Within global health research there are a slew of large (and not so large), randomized (and other rigorous designs), controlled (placebo or not) trials that are done in "field" or "community" settings. The distinction is that clinical trials usually draw their study populations from a hospital or other clinical setting and their results are thus only generalizable to the broader population (external validity) to the extent that the clinical population is representative of the whole population; while community trials are designed to draw from everyone in a given community.

Because these trials draw their subjects from whole communities -- and they're often cluster-randomized so that whole villages or clinic catchment areas are the unit that's randomized, rather than individuals -- they are typically larger, more expensive, more complicated and pose distinctive analytical and ethical problems. There's also often room for nesting smaller studies within the big trials, because the big trials are already recruiting large numbers of people meeting certain criteria and there are always other questions that can be answered using a subset of that same population. [All this is fresh on my mind since I just finished a class called "Design and Conduct of Community Trials," which is taught by several Hopkins faculty who run very large field trials in Nepal, India, and Bangladesh.]
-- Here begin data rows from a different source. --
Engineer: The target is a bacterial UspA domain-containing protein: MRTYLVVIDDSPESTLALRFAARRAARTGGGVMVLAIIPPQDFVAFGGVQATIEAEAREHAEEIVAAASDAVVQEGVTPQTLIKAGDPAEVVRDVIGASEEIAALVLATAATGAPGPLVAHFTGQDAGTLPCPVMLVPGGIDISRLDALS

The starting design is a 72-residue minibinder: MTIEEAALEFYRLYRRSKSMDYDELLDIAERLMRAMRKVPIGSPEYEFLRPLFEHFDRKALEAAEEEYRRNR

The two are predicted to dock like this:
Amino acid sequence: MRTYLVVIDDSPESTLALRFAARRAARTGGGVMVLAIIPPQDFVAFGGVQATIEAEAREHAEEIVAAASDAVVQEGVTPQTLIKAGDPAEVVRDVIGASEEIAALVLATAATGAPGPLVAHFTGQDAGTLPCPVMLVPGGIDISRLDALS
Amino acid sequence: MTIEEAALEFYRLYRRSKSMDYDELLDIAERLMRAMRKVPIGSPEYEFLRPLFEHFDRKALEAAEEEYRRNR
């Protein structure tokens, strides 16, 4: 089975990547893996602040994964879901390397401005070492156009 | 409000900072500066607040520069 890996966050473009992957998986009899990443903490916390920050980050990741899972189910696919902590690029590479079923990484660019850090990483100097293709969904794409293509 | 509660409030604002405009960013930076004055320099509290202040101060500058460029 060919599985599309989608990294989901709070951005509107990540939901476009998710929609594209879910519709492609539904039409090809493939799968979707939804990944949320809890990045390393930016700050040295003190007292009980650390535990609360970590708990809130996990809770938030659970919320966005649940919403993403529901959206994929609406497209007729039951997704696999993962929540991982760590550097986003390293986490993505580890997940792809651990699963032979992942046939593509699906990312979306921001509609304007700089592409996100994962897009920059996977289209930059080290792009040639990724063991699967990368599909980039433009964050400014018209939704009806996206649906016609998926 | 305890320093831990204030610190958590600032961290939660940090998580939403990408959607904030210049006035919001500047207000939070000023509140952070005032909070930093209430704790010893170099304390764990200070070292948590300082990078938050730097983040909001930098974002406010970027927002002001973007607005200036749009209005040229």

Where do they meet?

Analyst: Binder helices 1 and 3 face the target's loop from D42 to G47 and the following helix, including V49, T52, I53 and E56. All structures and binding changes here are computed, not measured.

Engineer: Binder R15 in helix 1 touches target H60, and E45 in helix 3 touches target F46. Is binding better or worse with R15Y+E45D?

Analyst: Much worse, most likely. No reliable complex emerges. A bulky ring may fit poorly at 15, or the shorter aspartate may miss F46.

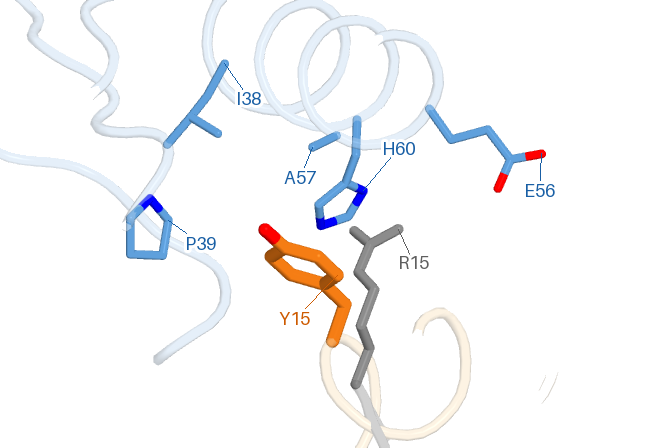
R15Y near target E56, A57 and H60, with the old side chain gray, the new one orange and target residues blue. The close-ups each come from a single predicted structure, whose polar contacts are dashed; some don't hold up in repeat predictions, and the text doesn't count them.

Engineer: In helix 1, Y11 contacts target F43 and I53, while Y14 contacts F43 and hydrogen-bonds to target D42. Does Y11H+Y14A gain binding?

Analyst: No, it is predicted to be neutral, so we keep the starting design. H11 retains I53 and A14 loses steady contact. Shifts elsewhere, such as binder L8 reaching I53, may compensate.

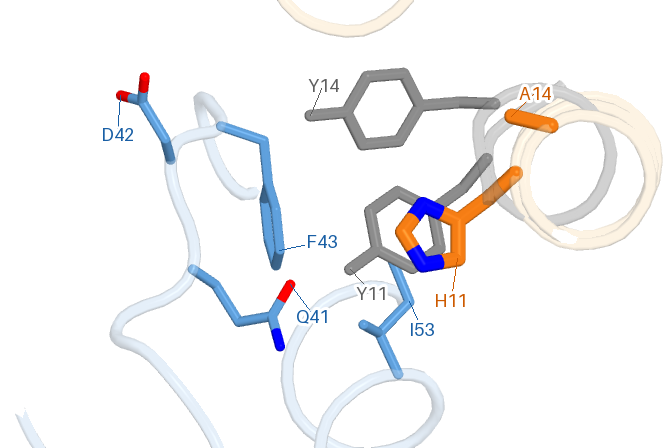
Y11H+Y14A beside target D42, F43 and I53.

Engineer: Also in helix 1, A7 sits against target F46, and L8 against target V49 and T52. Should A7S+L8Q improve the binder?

Blattman is right to argue for registration of experimental trials in economics research, as is done with medical studies. (For nerdy kicks, you can browse registered trials at ISRCTN.) But many of the problems he quotes Eran Bendavid describing in economics trials--"Our interventions and populations vary with every trial, often in obscure and undocumented ways"--can also be true of community trials in health.

Likewise, these trials -- which often take years and hundreds of thousands of dollars to run -- often yield a lot of knowledge about the process of how things are done. Essential elements include doing good preliminary studies (such as validating your instruments), having continuous qualitative feedback on how the study is going, and gathering extra data on "process" questions so you'll know why something worked or not, and not just whether it did (a lot of this is addressed in Blattman's "Impact Evaluation 2.0" talk). I think the best parallels for what that research should look like in practice will be found in the big community trials of health interventions in the developing world, rather than in clinical trials in US and European hospitals.

Microfinance Miscellany

I had a conversation yesterday with a PhD student friend (also in international health) about the evaluation of microcredit programs. I was trying to summarize -- off the top of my head, never a good idea! -- recent findings, and wasn't able to communicate much. But I did note that like many aid and development programs, you get a pretty rosy picture when you're using case studies or cherry-picked before-and-after evaluations without comparison groups. So I was trying to describe what it looks like to do rigorous impact evaluations that account for the selection biases you get if you're just comparing people who self-select for taking out loans versus controls. After that discussion, I was quite happy to come across this new resource on David Roodman's blog: yesterday DFID released a literature review of microfinance impacts in Africa.

On a related note, Innovations for Poverty Action hosted a conference on microfinance evaluation last October, and many of the presentations and papers presented are available here. The "What Are We Learning About Impacts?" sections includes presentations given by Abhijit Banerjee (PDF) and Dean Karlan (PDF) of Yale. Worth reading.